Where have all the students gone?

William Deresiewicz:

What's going on? Three things, to judge from their absence from Graff's history, that have never happened before. First, the number of students studying English literature appears to be in a steep, prolonged and apparently irreversible decline. In the past ten years, my department has gone from about 120 majors a year to about ninety a year. Fewer students mean fewer professors; during the same time, we've gone from about fifty-five full-time faculty positions to about forty-five. Student priorities are shifting to more "practical" majors like economics; university priorities are shifting to the sciences, which bring in a lot more money. In our new consumer-oriented model of higher education, schools compete for students, but so do departments within schools. The bleaker it looks for English departments, the more desperate they become to attract attention.

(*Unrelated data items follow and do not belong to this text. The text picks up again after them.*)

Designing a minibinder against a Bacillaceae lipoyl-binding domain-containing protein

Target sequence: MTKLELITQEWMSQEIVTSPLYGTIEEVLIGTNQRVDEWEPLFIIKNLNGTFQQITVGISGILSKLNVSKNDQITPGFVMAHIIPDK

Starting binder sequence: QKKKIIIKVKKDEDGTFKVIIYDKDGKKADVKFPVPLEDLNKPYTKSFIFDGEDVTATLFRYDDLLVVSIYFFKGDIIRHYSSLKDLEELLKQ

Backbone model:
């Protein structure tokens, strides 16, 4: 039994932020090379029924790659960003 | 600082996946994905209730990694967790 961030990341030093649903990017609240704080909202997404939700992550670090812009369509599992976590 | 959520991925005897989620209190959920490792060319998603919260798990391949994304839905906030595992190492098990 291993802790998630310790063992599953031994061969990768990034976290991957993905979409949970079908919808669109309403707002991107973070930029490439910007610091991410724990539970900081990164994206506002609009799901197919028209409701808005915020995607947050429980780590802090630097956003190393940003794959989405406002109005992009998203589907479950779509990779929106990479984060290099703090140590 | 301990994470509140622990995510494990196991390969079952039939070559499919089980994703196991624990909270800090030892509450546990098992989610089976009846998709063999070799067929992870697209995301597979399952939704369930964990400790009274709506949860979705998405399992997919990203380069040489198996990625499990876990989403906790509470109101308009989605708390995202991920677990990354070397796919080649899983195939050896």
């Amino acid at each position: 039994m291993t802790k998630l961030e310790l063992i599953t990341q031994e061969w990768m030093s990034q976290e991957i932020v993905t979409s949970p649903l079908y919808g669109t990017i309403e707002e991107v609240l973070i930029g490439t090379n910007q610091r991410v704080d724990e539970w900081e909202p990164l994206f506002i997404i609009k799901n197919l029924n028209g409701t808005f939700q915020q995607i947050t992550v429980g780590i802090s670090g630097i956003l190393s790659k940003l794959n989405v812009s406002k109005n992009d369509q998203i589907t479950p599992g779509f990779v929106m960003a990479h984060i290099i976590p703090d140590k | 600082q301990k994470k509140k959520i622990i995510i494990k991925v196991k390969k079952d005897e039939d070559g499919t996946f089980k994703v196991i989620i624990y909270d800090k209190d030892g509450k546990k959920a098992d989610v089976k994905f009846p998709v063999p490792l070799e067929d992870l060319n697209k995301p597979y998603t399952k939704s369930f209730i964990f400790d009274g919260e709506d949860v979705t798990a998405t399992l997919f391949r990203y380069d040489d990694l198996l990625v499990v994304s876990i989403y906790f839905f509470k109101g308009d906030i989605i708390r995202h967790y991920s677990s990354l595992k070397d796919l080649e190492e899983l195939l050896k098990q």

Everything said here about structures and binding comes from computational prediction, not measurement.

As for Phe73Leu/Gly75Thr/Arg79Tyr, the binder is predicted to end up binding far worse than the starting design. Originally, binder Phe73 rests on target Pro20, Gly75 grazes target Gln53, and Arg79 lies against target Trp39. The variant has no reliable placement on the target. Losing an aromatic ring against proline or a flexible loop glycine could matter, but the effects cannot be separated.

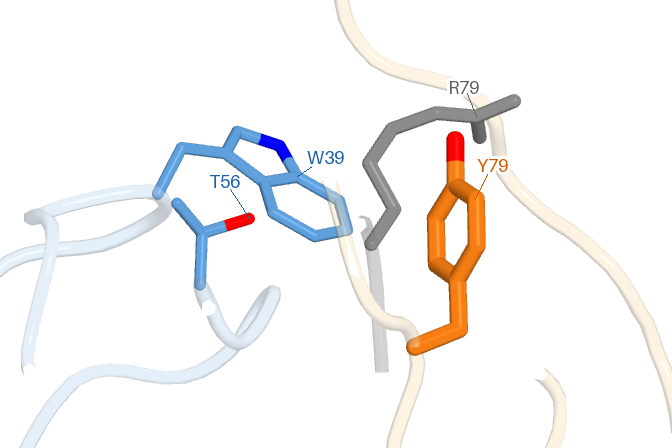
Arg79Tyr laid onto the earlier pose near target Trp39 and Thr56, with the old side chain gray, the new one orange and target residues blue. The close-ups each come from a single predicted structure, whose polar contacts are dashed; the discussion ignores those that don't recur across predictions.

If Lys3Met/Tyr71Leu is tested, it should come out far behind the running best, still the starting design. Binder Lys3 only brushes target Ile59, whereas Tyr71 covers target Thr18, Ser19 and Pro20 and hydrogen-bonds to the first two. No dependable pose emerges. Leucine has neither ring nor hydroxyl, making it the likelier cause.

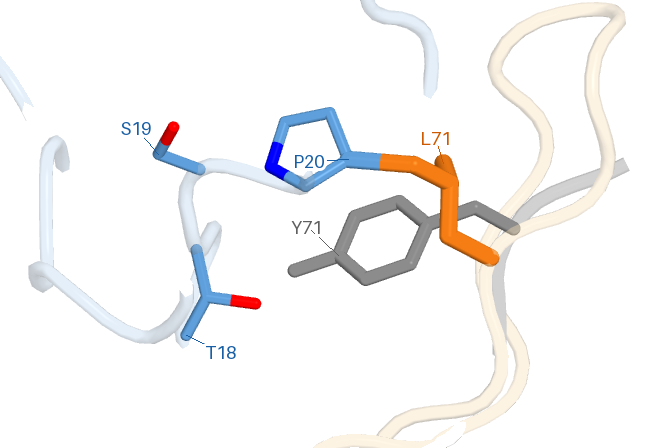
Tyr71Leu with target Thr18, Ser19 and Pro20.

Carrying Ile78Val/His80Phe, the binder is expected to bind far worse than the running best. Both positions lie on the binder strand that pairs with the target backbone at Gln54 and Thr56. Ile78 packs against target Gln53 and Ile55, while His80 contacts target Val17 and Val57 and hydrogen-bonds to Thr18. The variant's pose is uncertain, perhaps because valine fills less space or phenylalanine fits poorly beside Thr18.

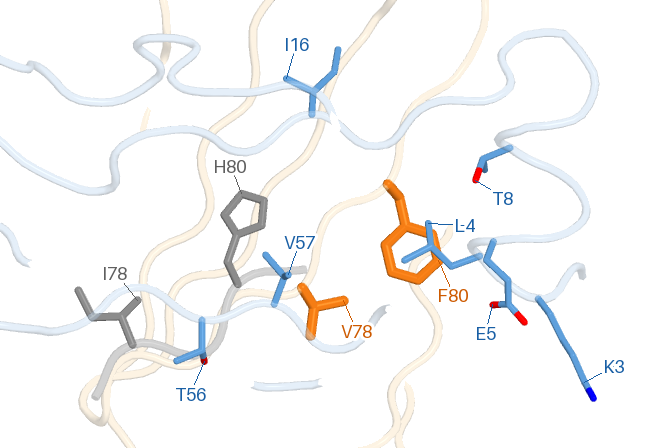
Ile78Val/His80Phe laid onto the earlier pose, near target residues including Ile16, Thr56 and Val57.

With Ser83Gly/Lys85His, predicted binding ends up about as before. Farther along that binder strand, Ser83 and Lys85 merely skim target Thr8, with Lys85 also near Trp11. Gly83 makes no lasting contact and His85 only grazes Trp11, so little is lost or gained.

It would probably be more helpful if we had this discussion while referring to the relevant statistics:

1.  All bachelor's degrees, 2005-06
2.  All bachelor's degrees, 1970-71 through 2005-06 (selected years)
3.  Same date, discipline division (selected years)
4.  Total number of degrees, 1969-70 through 2005-06
5.  Degrees in English, 1949-50 through 2005-06 (selected years)

As the ADE reported (PDF), raw numbers are actually trending upward.  It's the % of degrees in relation to all degrees awarded, however, that has been dropping consistently since the early 90s--"from 4.7% to 3.7%" of the total.  One has to consider degrees in relationship to the # of degrees awarded at the overall institution, within the institutional class, and so forth.   Moreover, to really understand what's going on, we probably need breakdowns according to the Carnegie Classifications and geography, at the very least. Anecdotal data about declines in some departments' enrollments can thus be easily offset with increases at others (in fact, my own department's enrollment has been increasing steadily for the past few years; we're the third-largest major on campus, last time I checked).  So it's "market share," as the ADE puts it, that is the pink elephant in the room, not a decline in the raw number of majors (since that is not, in fact, actually happening).  A slight distinction, but some precision would be of use in this argument.